Segment Open

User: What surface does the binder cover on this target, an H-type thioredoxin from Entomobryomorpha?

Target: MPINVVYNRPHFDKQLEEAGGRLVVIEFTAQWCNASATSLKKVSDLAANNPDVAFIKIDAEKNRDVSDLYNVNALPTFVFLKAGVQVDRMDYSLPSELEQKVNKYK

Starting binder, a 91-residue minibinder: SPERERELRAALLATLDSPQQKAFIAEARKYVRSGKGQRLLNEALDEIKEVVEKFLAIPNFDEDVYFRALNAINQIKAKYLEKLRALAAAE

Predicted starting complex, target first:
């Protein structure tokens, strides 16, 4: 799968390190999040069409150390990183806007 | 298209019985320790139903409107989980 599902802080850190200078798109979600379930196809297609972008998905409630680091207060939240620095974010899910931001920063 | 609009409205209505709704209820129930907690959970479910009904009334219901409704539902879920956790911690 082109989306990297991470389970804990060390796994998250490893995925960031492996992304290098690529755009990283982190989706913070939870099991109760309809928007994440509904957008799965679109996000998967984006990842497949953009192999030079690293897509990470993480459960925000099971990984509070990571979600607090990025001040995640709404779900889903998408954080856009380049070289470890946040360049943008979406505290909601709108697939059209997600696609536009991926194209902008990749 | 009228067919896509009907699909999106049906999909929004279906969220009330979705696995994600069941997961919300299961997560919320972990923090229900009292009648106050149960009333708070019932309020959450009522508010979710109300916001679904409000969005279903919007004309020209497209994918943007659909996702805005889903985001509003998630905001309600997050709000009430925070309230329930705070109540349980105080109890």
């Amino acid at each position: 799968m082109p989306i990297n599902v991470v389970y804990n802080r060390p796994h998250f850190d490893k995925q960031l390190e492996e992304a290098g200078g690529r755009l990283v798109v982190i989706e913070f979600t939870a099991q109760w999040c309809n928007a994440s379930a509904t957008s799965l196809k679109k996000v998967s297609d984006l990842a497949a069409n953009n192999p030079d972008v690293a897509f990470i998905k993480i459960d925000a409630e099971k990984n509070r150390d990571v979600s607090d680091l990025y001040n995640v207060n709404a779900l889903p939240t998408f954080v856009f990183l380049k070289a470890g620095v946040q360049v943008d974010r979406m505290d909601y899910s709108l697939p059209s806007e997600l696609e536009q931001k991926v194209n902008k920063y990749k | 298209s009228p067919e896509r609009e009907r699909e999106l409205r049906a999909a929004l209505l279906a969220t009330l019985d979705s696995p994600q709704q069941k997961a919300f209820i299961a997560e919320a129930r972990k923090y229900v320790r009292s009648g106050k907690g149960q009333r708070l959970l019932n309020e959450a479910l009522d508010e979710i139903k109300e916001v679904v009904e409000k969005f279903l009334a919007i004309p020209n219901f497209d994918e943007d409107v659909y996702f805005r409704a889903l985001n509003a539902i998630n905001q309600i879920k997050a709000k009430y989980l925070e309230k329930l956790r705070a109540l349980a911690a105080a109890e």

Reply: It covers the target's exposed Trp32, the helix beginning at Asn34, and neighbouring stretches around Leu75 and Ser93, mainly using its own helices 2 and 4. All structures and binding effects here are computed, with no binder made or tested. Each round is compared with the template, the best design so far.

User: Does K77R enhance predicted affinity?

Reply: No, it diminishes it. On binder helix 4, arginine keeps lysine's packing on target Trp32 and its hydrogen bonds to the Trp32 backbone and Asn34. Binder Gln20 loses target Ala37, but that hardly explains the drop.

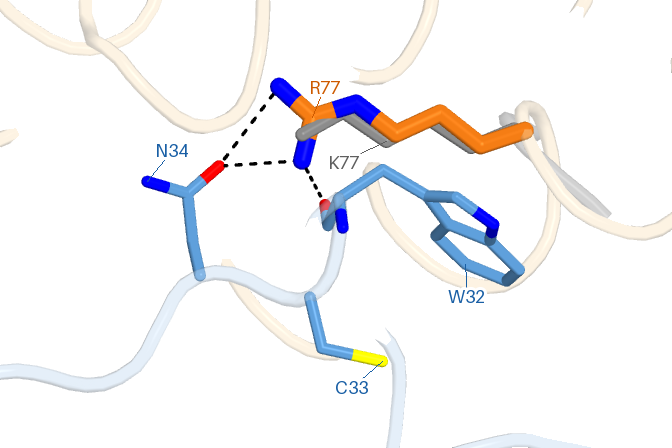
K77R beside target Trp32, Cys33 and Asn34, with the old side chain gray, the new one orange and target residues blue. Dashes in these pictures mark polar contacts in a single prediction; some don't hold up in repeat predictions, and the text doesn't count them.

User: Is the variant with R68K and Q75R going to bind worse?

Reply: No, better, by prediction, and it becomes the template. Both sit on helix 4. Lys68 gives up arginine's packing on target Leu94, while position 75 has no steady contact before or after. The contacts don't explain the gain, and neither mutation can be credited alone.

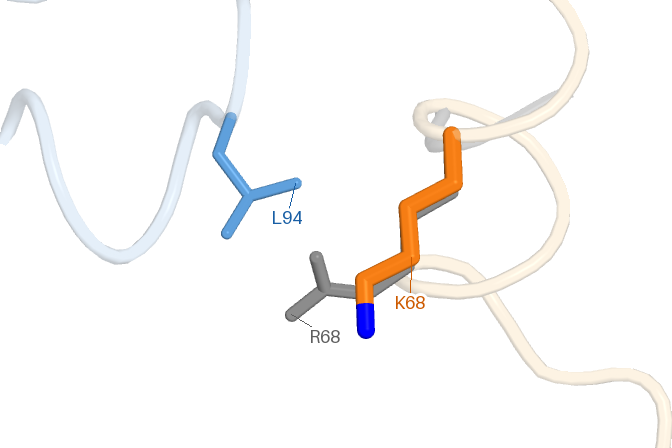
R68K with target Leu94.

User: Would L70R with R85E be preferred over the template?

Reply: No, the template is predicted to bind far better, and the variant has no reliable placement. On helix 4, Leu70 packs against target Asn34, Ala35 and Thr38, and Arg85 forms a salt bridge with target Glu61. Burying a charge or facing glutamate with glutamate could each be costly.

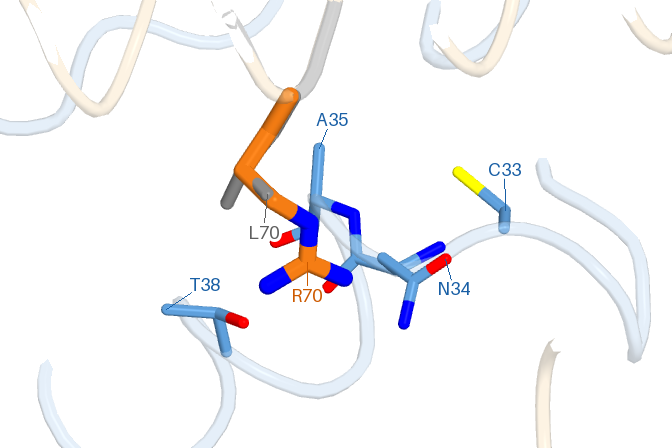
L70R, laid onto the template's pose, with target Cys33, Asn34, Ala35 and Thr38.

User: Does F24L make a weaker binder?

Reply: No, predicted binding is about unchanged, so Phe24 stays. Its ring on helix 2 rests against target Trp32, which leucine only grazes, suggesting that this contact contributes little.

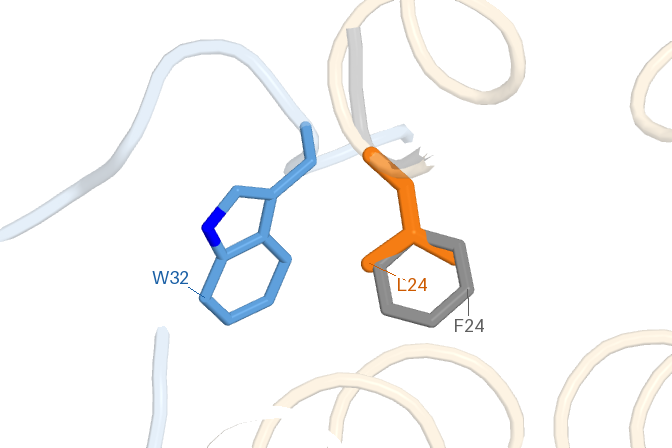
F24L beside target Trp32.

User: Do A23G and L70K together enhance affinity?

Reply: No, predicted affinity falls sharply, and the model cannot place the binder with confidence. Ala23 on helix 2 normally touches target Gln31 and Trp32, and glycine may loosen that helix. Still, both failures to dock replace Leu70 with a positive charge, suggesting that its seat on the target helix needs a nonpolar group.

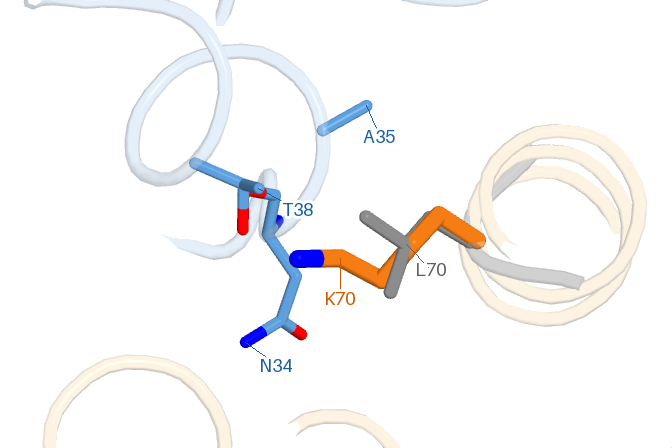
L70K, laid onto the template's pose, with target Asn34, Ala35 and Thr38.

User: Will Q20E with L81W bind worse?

Segment Closed

== WORK REQUIRED ==
Every picture stays out; reproduce exactly the lines from the one with "L70R, laid onto" through the last line of the data above.

== OUTPUT OF THE EXERCISE ==
L70R, laid onto the template's pose, with target Cys33, Asn34, Ala35 and Thr38.

User: Does F24L make a weaker binder?

Reply: No, predicted binding is about unchanged, so Phe24 stays. Its ring on helix 2 rests against target Trp32, which leucine only grazes, suggesting that this contact contributes little.

F24L beside target Trp32.

User: Do A23G and L70K together enhance affinity?

Reply: No, predicted affinity falls sharply, and the model cannot place the binder with confidence. Ala23 on helix 2 normally touches target Gln31 and Trp32, and glycine may loosen that helix. Still, both failures to dock replace Leu70 with a positive charge, suggesting that its seat on the target helix needs a nonpolar group.

L70K, laid onto the template's pose, with target Asn34, Ala35 and Thr38.

User: Will Q20E with L81W bind worse?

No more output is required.